The robot uses its sensors to check special points called sudden point. A sudden point is a point that the sensor detects change from the nearest obstacle to free space. To help to understand the concept, the figure below is used to explain the sudden point.
The pointBug algorithm checks adjacent value in magnitudes array starting at the first element of the array, which was also corresponding to the first element of angles array.If there was 50cm difference between two adjacent readings from Lidar sensor, then a sudden change was detected. Then the algorithm determined the sudden point by first analyzing which point was closer to the robot between two adjacent sensor readings with 50cm difference between two values. The sudden point was chosen as the point that was further away from the robot and also the closest toward target point. If the sudden point was on the left of the obstacle that had been detected, the robot chose to go to the point more left to travel in order to safely avoid the obstacle, because there were 5-degree gap of Lidar sensor readings and there could be obstacle in the 5-degree gap. In the similar manner, if the sudden point was on the right of the obstacle that had been detected, the robot chose to go to the point more right. If there is no sudden point found, then the robot determines that the target is unreachable and it stops.

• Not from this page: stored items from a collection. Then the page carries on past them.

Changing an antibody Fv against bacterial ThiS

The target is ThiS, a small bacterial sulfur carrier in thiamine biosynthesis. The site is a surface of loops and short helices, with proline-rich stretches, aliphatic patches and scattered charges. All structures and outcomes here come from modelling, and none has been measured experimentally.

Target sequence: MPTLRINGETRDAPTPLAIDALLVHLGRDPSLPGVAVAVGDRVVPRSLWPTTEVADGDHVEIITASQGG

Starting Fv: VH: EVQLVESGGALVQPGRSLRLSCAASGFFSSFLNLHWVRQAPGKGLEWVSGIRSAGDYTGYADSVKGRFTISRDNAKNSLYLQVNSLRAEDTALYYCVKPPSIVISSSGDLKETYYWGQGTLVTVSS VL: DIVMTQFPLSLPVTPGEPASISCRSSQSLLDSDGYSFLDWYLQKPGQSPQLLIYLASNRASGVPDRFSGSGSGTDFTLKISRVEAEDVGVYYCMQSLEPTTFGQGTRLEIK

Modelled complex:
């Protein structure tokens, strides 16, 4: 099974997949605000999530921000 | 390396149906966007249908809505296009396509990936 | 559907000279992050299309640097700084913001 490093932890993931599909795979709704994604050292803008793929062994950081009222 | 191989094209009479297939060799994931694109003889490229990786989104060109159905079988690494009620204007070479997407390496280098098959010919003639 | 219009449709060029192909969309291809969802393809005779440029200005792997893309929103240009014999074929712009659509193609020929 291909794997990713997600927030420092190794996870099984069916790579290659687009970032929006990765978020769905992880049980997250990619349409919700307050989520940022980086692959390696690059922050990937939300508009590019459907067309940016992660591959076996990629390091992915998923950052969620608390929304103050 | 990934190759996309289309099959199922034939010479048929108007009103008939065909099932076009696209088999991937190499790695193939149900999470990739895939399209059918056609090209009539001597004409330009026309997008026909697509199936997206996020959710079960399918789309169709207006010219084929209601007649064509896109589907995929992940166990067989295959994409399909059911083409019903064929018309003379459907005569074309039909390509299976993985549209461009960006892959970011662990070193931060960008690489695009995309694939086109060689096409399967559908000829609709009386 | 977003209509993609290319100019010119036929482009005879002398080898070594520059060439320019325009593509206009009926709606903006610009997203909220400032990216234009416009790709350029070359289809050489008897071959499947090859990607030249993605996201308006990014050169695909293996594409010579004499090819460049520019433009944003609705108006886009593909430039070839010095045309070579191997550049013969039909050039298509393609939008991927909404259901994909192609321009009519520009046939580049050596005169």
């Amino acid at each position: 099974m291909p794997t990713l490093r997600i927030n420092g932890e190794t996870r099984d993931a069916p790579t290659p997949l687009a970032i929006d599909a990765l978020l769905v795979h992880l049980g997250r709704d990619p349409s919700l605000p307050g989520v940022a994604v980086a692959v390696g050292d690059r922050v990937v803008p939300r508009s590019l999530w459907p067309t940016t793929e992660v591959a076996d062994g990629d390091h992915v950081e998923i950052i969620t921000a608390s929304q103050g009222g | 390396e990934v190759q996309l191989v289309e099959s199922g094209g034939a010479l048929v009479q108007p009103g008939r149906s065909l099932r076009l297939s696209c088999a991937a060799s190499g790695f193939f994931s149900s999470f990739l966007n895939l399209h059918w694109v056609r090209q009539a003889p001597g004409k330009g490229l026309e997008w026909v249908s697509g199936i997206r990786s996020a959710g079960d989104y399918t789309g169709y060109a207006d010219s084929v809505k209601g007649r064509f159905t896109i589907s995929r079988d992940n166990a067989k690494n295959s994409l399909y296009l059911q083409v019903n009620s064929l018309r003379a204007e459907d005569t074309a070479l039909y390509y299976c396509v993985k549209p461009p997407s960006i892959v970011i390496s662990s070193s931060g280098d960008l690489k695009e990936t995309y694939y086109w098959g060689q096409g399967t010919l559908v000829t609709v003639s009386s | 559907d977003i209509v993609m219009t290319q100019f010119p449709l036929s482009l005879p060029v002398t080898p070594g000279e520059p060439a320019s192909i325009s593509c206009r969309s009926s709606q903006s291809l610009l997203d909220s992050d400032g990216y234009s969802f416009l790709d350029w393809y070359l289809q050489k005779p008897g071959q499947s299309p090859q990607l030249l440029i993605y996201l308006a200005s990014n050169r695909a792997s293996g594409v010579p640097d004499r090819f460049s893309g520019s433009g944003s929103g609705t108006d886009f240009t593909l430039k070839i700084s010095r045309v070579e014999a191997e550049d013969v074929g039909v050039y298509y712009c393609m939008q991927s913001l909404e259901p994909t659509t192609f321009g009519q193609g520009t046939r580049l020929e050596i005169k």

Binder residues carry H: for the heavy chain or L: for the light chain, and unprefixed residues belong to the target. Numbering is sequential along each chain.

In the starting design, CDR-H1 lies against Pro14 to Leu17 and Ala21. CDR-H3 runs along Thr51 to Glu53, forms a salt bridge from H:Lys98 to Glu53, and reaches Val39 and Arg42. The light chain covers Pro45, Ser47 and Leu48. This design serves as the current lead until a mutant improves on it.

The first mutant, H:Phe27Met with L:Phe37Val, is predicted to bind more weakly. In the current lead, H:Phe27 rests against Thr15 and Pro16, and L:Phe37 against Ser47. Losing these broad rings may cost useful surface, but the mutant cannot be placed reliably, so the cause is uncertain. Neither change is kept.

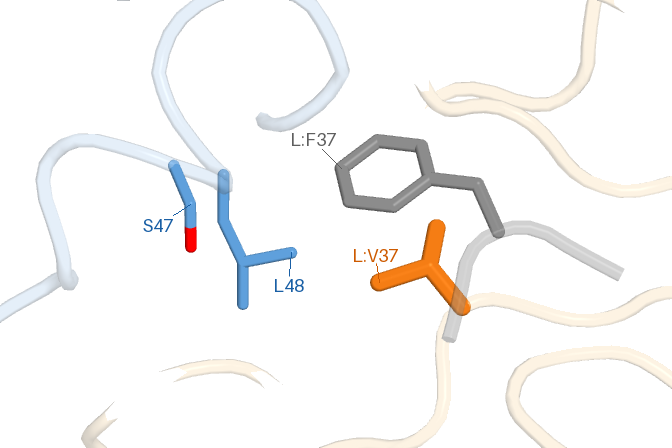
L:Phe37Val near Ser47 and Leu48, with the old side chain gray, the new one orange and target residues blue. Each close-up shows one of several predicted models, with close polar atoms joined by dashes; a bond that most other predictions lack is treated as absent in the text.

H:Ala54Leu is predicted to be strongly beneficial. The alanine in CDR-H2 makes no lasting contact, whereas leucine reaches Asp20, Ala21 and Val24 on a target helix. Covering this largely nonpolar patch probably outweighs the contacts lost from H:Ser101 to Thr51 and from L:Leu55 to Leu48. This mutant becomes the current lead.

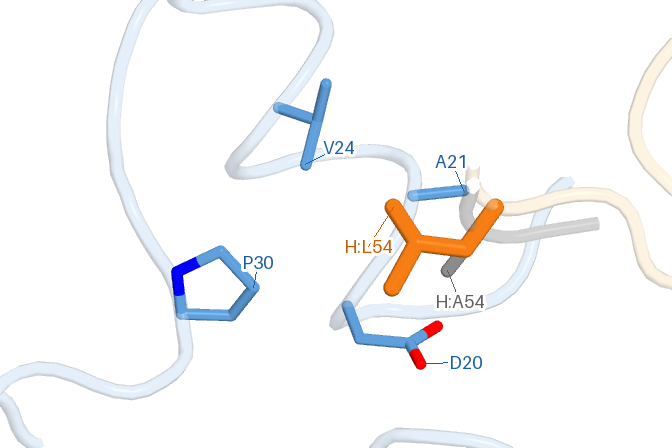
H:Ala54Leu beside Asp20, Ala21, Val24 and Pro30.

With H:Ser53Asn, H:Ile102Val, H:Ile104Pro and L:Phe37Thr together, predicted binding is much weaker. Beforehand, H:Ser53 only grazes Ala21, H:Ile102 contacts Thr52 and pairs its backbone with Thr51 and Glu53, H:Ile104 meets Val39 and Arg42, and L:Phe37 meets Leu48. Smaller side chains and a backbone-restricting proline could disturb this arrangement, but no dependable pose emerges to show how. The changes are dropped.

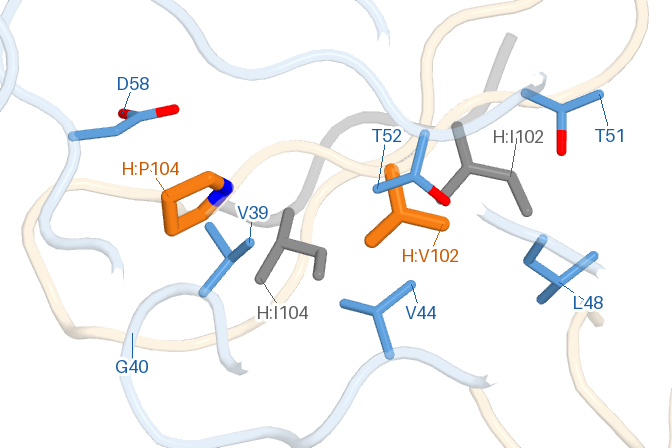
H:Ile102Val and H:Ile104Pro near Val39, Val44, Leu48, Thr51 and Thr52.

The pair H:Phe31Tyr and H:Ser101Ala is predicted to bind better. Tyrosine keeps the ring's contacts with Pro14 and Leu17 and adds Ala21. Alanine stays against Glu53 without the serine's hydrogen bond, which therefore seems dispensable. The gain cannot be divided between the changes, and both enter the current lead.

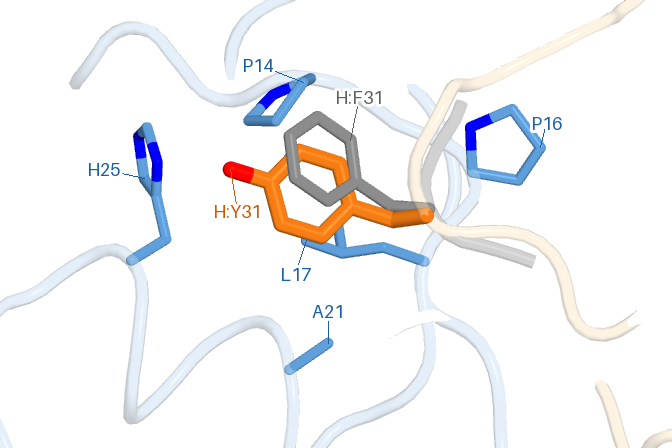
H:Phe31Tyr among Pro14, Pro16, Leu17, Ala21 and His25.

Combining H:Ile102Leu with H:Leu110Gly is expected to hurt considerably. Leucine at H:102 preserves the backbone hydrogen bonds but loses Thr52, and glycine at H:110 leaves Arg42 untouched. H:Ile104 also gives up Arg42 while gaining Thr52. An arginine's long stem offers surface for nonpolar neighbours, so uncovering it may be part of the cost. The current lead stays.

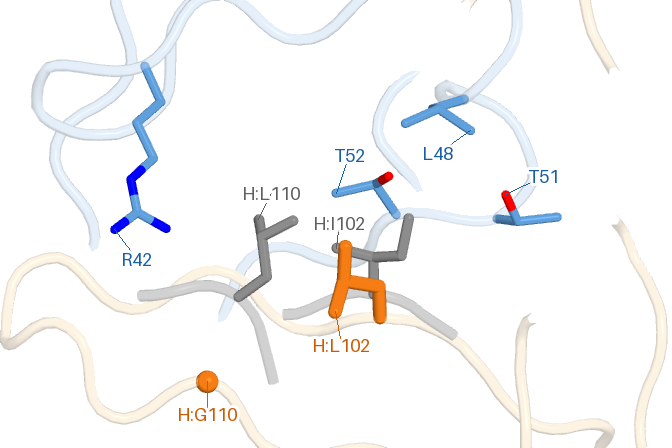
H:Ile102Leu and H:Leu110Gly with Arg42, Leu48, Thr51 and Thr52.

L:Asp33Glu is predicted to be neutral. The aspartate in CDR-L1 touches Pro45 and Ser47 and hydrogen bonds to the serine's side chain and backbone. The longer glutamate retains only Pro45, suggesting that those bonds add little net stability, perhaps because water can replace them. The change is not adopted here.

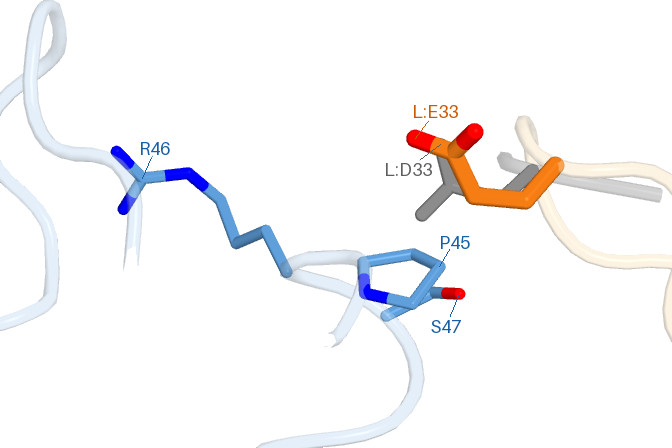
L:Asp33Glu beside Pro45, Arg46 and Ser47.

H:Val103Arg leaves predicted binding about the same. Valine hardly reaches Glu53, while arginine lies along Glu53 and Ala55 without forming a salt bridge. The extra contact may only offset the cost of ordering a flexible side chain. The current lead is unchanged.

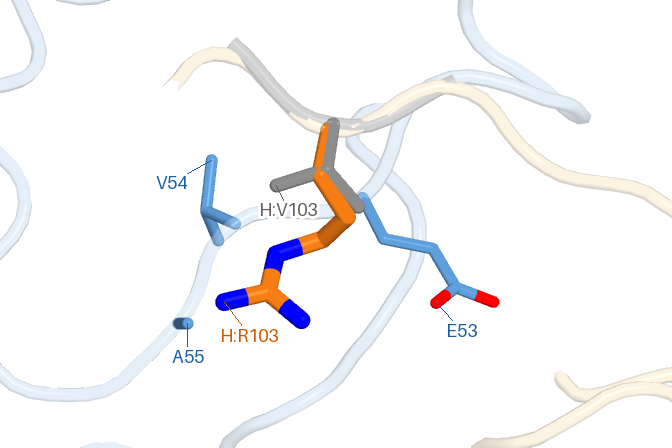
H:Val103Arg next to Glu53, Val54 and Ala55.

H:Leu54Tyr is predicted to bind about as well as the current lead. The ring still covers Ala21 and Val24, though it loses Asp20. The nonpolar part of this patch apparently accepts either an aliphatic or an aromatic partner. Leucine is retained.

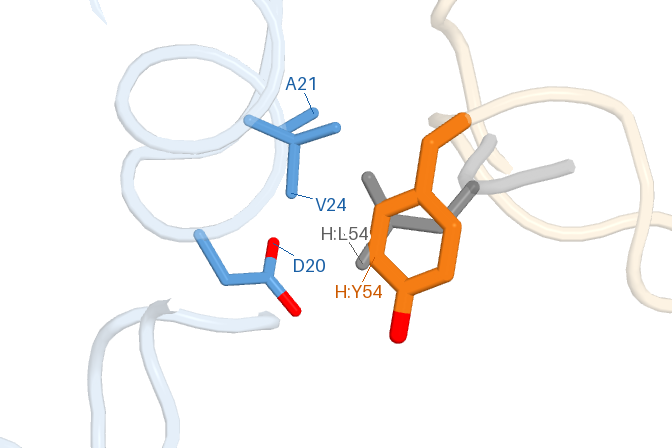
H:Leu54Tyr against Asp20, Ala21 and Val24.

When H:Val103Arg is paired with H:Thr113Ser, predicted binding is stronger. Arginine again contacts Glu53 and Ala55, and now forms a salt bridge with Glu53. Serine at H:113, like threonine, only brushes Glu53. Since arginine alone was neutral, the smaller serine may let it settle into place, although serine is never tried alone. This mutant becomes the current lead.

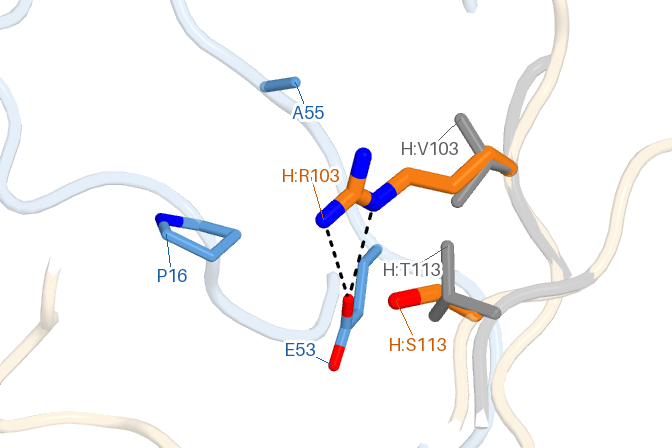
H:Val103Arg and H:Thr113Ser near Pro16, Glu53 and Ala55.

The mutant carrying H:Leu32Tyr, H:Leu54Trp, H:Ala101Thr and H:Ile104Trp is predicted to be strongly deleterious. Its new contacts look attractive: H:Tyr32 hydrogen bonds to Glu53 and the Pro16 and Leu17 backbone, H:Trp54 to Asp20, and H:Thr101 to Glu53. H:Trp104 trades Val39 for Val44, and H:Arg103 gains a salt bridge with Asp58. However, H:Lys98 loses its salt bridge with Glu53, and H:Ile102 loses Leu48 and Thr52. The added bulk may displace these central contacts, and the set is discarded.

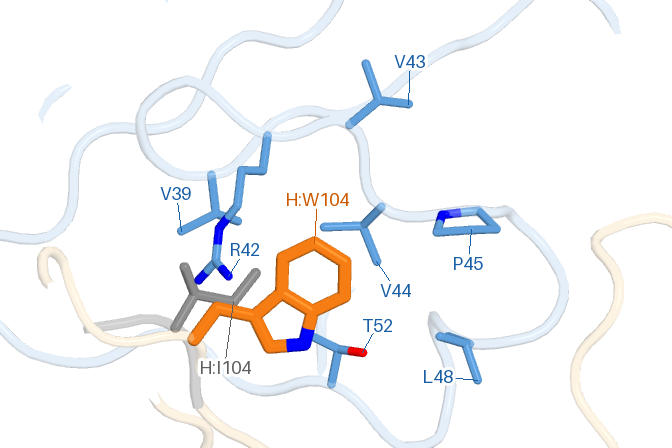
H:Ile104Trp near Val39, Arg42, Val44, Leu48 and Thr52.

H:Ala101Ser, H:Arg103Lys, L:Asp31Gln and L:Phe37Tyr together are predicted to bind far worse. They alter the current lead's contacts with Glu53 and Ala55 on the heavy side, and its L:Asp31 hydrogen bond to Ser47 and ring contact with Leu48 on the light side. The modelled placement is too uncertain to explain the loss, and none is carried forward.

However, this path planning algorithm is not used in the project because it needs accurate measure of the current position of the robot from localisation system. It is also found that the assumption of determining whether the target is reachable or not is wrong. The detecting range of the Kinect is only 43 degree, which is considerably small compared to other sensors. The potential sudden point can be at outside of the detaching range of the Kinect camera sensor.
Conclusion
The pointBug algorithm is implemented in LabVIEW and tested to find the correct way point (sudden point ) to travel in order to reach the final destination point. The further work involves letting the robot to turn a certain degrees to get readings from the Kinect sensor to find the sudden point for the robot to travel to avoid collision with obstacle. Until the robot turns 360 degrees, the robot determines that the target point is unreachable and it stops.